**What to work on**
Would you please repeat, word for word, only the lines from the one holding "LC W96L at the target's A85." through the one holding "User: Does HC L98Y fit?" in the material below, without the pictures?

**Material provided**

* * *

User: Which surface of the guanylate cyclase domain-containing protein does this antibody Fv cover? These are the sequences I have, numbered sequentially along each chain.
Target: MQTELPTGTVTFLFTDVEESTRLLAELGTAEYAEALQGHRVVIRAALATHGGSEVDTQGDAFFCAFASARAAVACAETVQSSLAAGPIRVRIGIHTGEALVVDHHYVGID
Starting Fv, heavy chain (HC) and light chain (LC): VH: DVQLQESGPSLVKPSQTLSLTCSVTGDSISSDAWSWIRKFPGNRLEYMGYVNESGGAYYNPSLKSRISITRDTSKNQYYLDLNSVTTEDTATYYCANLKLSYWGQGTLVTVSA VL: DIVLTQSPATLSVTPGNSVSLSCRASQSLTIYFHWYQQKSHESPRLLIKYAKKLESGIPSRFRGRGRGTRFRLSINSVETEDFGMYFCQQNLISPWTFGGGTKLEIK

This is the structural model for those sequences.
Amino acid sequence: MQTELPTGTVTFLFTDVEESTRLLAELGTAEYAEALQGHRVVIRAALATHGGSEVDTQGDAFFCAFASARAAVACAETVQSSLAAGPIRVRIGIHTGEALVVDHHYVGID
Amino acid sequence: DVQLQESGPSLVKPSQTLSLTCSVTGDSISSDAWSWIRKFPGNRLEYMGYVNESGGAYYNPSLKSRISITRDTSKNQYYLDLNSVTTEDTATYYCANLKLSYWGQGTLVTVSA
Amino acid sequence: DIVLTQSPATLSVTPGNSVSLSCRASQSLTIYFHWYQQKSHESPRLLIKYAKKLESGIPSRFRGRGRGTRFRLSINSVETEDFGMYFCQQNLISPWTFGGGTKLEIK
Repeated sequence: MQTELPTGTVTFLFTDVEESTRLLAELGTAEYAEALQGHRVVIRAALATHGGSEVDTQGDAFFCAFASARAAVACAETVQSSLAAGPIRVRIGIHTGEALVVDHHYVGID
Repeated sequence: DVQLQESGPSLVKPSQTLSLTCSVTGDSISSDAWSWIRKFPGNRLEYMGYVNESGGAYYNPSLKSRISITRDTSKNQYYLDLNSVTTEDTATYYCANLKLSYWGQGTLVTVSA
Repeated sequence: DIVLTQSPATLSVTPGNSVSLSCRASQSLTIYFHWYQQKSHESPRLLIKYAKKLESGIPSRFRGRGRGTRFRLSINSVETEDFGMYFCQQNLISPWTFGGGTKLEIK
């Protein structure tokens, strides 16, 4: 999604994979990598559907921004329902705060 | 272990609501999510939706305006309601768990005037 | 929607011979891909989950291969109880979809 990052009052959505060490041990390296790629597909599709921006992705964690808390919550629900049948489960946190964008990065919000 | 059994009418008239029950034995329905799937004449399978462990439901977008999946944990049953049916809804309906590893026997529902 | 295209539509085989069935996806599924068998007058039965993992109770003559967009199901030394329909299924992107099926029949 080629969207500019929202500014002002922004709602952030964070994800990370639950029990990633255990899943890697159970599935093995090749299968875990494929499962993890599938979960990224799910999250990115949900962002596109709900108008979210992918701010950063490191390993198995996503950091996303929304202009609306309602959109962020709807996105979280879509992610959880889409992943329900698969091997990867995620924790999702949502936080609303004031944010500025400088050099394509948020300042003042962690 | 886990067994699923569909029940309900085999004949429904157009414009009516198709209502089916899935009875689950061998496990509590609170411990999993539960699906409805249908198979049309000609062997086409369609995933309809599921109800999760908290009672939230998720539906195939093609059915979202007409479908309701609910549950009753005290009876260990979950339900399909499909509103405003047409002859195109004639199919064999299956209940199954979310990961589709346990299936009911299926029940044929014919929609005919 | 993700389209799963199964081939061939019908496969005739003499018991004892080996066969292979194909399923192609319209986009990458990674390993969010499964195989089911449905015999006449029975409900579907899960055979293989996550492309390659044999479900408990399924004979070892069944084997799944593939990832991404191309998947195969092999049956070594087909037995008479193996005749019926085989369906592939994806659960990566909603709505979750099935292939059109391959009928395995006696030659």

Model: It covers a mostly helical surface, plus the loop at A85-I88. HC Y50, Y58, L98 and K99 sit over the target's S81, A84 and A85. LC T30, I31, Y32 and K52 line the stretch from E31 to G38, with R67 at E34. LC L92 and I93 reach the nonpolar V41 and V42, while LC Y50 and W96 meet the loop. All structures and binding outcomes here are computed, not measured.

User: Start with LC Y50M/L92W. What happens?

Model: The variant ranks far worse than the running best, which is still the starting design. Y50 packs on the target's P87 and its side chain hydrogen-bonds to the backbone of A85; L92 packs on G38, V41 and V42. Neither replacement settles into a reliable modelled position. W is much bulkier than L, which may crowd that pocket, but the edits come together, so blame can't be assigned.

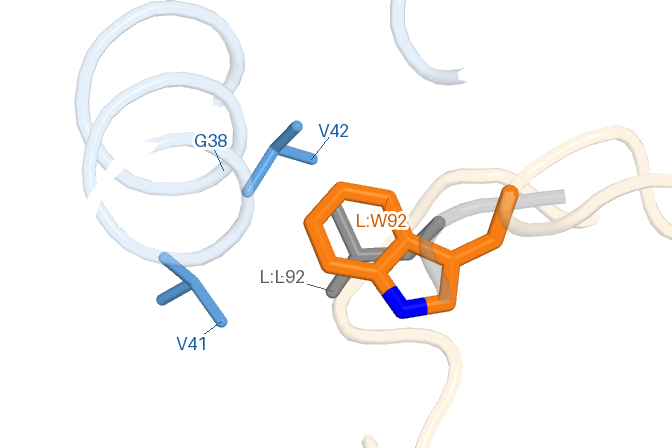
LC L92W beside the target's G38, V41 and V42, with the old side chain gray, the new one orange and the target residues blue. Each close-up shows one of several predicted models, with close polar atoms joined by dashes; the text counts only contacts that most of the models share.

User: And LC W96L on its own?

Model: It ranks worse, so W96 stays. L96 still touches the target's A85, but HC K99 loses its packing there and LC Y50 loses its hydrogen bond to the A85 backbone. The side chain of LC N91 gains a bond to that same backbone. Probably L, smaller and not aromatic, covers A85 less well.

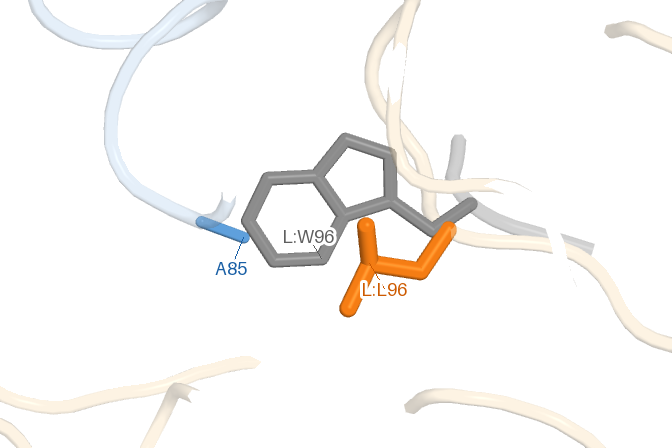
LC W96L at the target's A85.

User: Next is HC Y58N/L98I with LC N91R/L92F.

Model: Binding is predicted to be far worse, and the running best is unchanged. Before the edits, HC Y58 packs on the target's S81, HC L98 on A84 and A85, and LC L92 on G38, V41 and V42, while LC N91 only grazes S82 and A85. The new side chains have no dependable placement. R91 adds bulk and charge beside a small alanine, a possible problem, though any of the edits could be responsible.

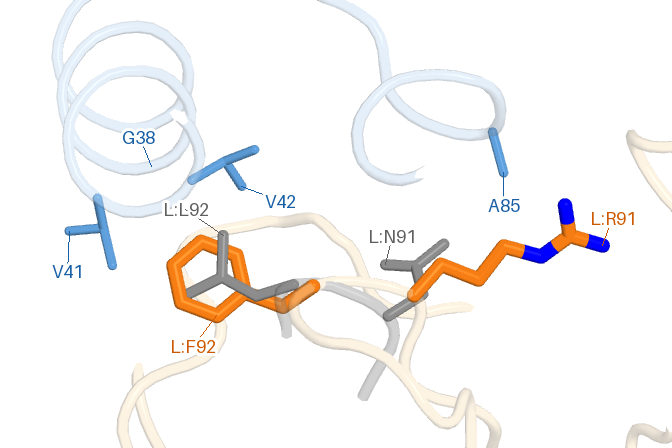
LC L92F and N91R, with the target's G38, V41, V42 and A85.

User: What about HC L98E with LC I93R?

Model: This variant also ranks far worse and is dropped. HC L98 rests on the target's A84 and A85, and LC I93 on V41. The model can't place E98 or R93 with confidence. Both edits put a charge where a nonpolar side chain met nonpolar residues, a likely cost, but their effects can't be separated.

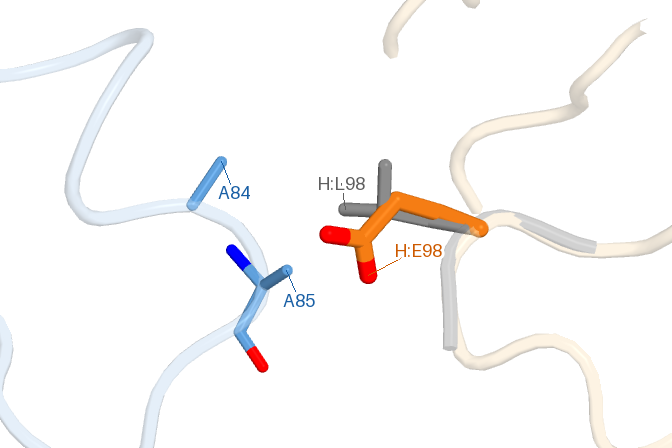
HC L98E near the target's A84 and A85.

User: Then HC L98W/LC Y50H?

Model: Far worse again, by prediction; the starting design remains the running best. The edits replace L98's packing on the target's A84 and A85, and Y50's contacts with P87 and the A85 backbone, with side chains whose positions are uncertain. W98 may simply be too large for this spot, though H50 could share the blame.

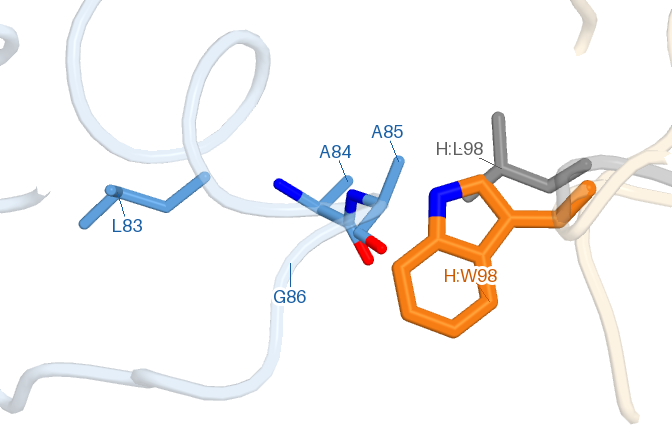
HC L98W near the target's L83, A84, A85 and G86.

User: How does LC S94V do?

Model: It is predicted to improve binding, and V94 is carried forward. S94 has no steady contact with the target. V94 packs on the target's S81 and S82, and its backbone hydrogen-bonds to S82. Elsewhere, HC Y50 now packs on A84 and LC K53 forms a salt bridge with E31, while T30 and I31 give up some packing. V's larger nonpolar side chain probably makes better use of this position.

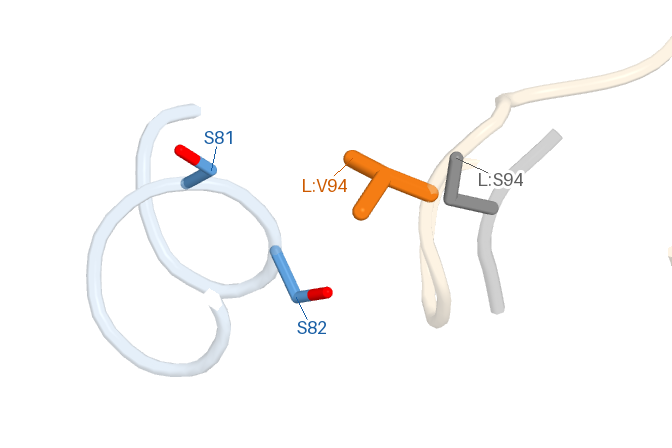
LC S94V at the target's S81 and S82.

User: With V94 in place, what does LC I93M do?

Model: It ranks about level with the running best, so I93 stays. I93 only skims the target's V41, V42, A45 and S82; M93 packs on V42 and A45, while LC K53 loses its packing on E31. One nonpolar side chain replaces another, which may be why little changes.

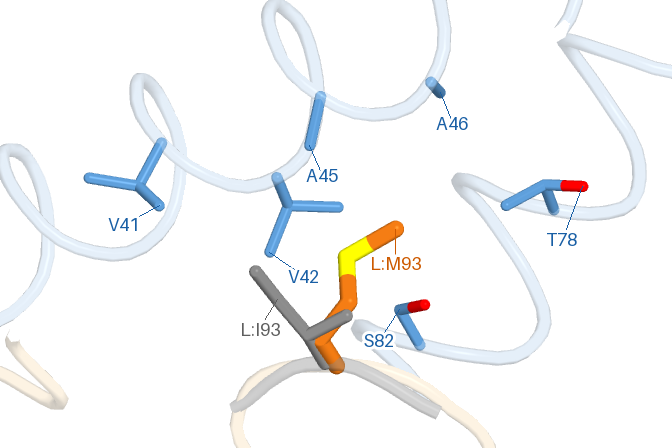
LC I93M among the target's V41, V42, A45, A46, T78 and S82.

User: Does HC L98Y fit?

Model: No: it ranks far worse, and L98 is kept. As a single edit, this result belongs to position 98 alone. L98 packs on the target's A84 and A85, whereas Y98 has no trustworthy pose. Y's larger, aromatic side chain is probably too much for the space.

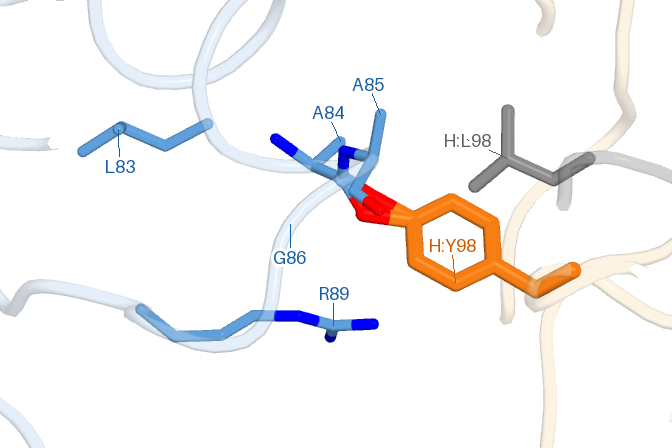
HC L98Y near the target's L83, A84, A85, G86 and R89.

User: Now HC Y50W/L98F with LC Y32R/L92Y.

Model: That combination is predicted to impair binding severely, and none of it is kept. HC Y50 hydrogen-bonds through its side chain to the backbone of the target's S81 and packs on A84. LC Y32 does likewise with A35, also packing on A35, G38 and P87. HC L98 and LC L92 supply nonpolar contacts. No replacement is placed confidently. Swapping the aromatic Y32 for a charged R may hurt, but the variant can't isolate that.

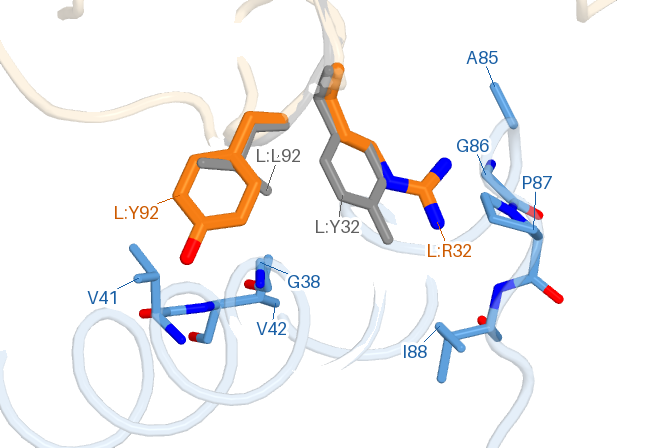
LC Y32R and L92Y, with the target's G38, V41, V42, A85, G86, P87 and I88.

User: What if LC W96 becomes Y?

* * *

**Exercise output**
LC W96L at the target's A85.

User: Next is HC Y58N/L98I with LC N91R/L92F.

Model: Binding is predicted to be far worse, and the running best is unchanged. Before the edits, HC Y58 packs on the target's S81, HC L98 on A84 and A85, and LC L92 on G38, V41 and V42, while LC N91 only grazes S82 and A85. The new side chains have no dependable placement. R91 adds bulk and charge beside a small alanine, a possible problem, though any of the edits could be responsible.

LC L92F and N91R, with the target's G38, V41, V42 and A85.

User: What about HC L98E with LC I93R?

Model: This variant also ranks far worse and is dropped. HC L98 rests on the target's A84 and A85, and LC I93 on V41. The model can't place E98 or R93 with confidence. Both edits put a charge where a nonpolar side chain met nonpolar residues, a likely cost, but their effects can't be separated.

HC L98E near the target's A84 and A85.

User: Then HC L98W/LC Y50H?

Model: Far worse again, by prediction; the starting design remains the running best. The edits replace L98's packing on the target's A84 and A85, and Y50's contacts with P87 and the A85 backbone, with side chains whose positions are uncertain. W98 may simply be too large for this spot, though H50 could share the blame.

HC L98W near the target's L83, A84, A85 and G86.

User: How does LC S94V do?

Model: It is predicted to improve binding, and V94 is carried forward. S94 has no steady contact with the target. V94 packs on the target's S81 and S82, and its backbone hydrogen-bonds to S82. Elsewhere, HC Y50 now packs on A84 and LC K53 forms a salt bridge with E31, while T30 and I31 give up some packing. V's larger nonpolar side chain probably makes better use of this position.

LC S94V at the target's S81 and S82.

User: With V94 in place, what does LC I93M do?

Model: It ranks about level with the running best, so I93 stays. I93 only skims the target's V41, V42, A45 and S82; M93 packs on V42 and A45, while LC K53 loses its packing on E31. One nonpolar side chain replaces another, which may be why little changes.

LC I93M among the target's V41, V42, A45, A46, T78 and S82.

User: Does HC L98Y fit?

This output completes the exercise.